Лорд и леди Шервуда. Том 3 (Вульф) - страница 304

– Леди Клэренс, вы чувствуете вкус того, что едите? – спросил Реджинальд.

– Нет, – ответила Клэренс, не удивившись его вопросу.

– Это заметно, – усмехнулся Реджинальд, – как и то, что роскошный прием, устроенный Ричардом, совсем не веселит вас.

– Совсем, милорд! – откровенно призналась она. – Я вообще не хотела ехать в Ноттингем и не поехала бы, не прояви Робин странной настойчивости. Он сказал, что если я откажусь сопровождать его по доброй воле, то он перекинет меня через седло и увезет силой.

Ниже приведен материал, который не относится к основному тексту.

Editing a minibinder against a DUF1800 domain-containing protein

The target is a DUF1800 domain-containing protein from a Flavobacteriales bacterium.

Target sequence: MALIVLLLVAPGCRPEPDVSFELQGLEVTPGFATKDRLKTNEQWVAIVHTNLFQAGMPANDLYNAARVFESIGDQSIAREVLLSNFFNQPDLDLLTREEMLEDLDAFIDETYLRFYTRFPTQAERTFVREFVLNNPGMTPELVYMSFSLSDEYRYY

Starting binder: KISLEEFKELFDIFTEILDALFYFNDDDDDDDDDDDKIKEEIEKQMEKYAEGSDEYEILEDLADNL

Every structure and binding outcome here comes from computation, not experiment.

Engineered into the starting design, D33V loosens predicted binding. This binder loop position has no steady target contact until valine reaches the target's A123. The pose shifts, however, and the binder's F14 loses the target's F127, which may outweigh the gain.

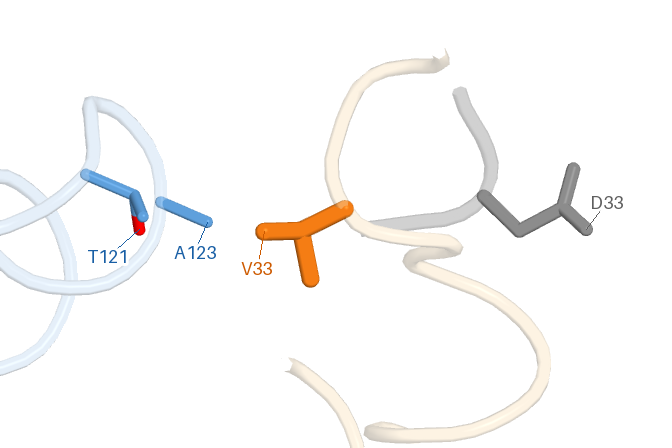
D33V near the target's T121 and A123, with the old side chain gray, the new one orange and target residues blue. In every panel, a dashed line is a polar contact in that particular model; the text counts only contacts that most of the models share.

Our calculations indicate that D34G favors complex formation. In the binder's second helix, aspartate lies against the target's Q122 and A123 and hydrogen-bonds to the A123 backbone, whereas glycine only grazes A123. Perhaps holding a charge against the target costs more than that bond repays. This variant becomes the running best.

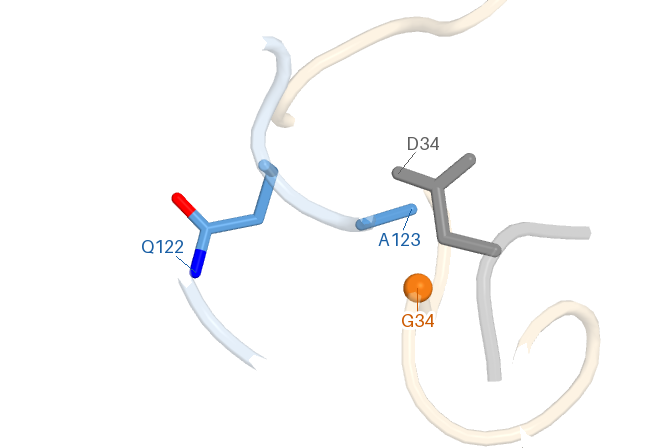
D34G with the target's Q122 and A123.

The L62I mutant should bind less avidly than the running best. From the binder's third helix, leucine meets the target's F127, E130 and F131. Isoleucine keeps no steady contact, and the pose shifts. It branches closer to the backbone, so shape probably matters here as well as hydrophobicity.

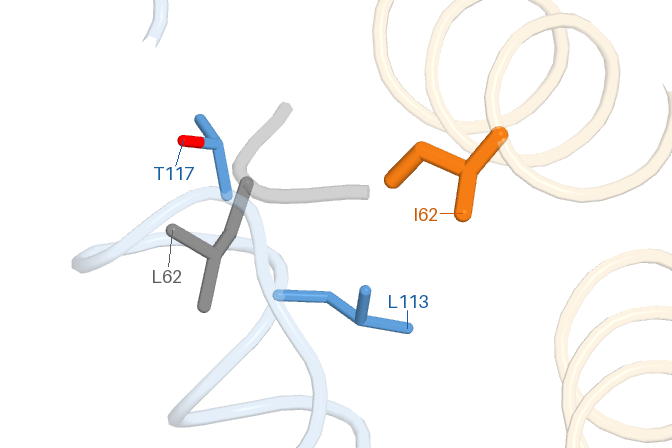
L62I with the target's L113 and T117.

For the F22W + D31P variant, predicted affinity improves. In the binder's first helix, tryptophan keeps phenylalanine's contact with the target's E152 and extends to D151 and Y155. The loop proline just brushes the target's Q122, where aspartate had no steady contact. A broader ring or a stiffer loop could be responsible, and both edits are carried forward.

Реджинальд не стал говорить ей, что Робин привез сестру на королевский прием по его просьбе. Глядя на нее, окруженную глубокой печалью как стеной, он решил, что, открыв ей причину настойчивости Робина, лишь напугает и оттолкнет Клэренс. А ему хотелось разрушить эту стену печали, и, взяв руку Клэренс в свою, Реджинальд сказал:

– Миледи, я знаю, какое горе вас постигло. Но не хороните себя заживо! Вы еще слишком молоды, хороши собой, вас ждет прекрасная жизнь в Веардруне. Поверьте, пройдет время, и вы поймете, что будущее еще может стать счастливым.

– Не говорите так! – попросила Клэренс, осторожно высвобождая руку из-под его ладони. Она вскинула на Реджинальда глаза и сказала ему с неожиданной для нее самой доверчивостью: – Знаете, я собиралась принять постриг.

– Раз вы так говорите об этом, значит, передумали?

Клэренс едва заметно кивнула:

– Да. Обстоятельства изменились.

И она улыбнулась не просто вежливой улыбкой. В ее глазах появилось выражение затаенной нежности. На лице Клэренс слабой тенью мелькнуло отражение ее самой, прежней, какой она была до гибели Вилла Статли: живой, веселой, пленительной, очень красивой. Нащупав конец нити, из которой был соткан кокон ее скорби, Реджинальд неожиданно для Клэренс предложил:

– Расскажите мне о своем муже.

Ее лицо сразу замкнулось, сделалось холодным и отчужденным. Но, заметив в серебристых глазах Реджинальда искреннее участие, а не простое любопытство, она внезапно для себя самой разговорилась. Она говорила и вспоминала многие милые сердцу мелочи, которые сложила, как в сундук, и замкнула на самом донышке себя, не обращаясь к ним до сих пор. Слишком больно было оживлять их и тем самым усугублять силу страдания и отчаяния, которые охватывали ее при мысли о том, что она никогда больше не увидит мужа, не услышит его ласкового голоса, не дождется его возвращения.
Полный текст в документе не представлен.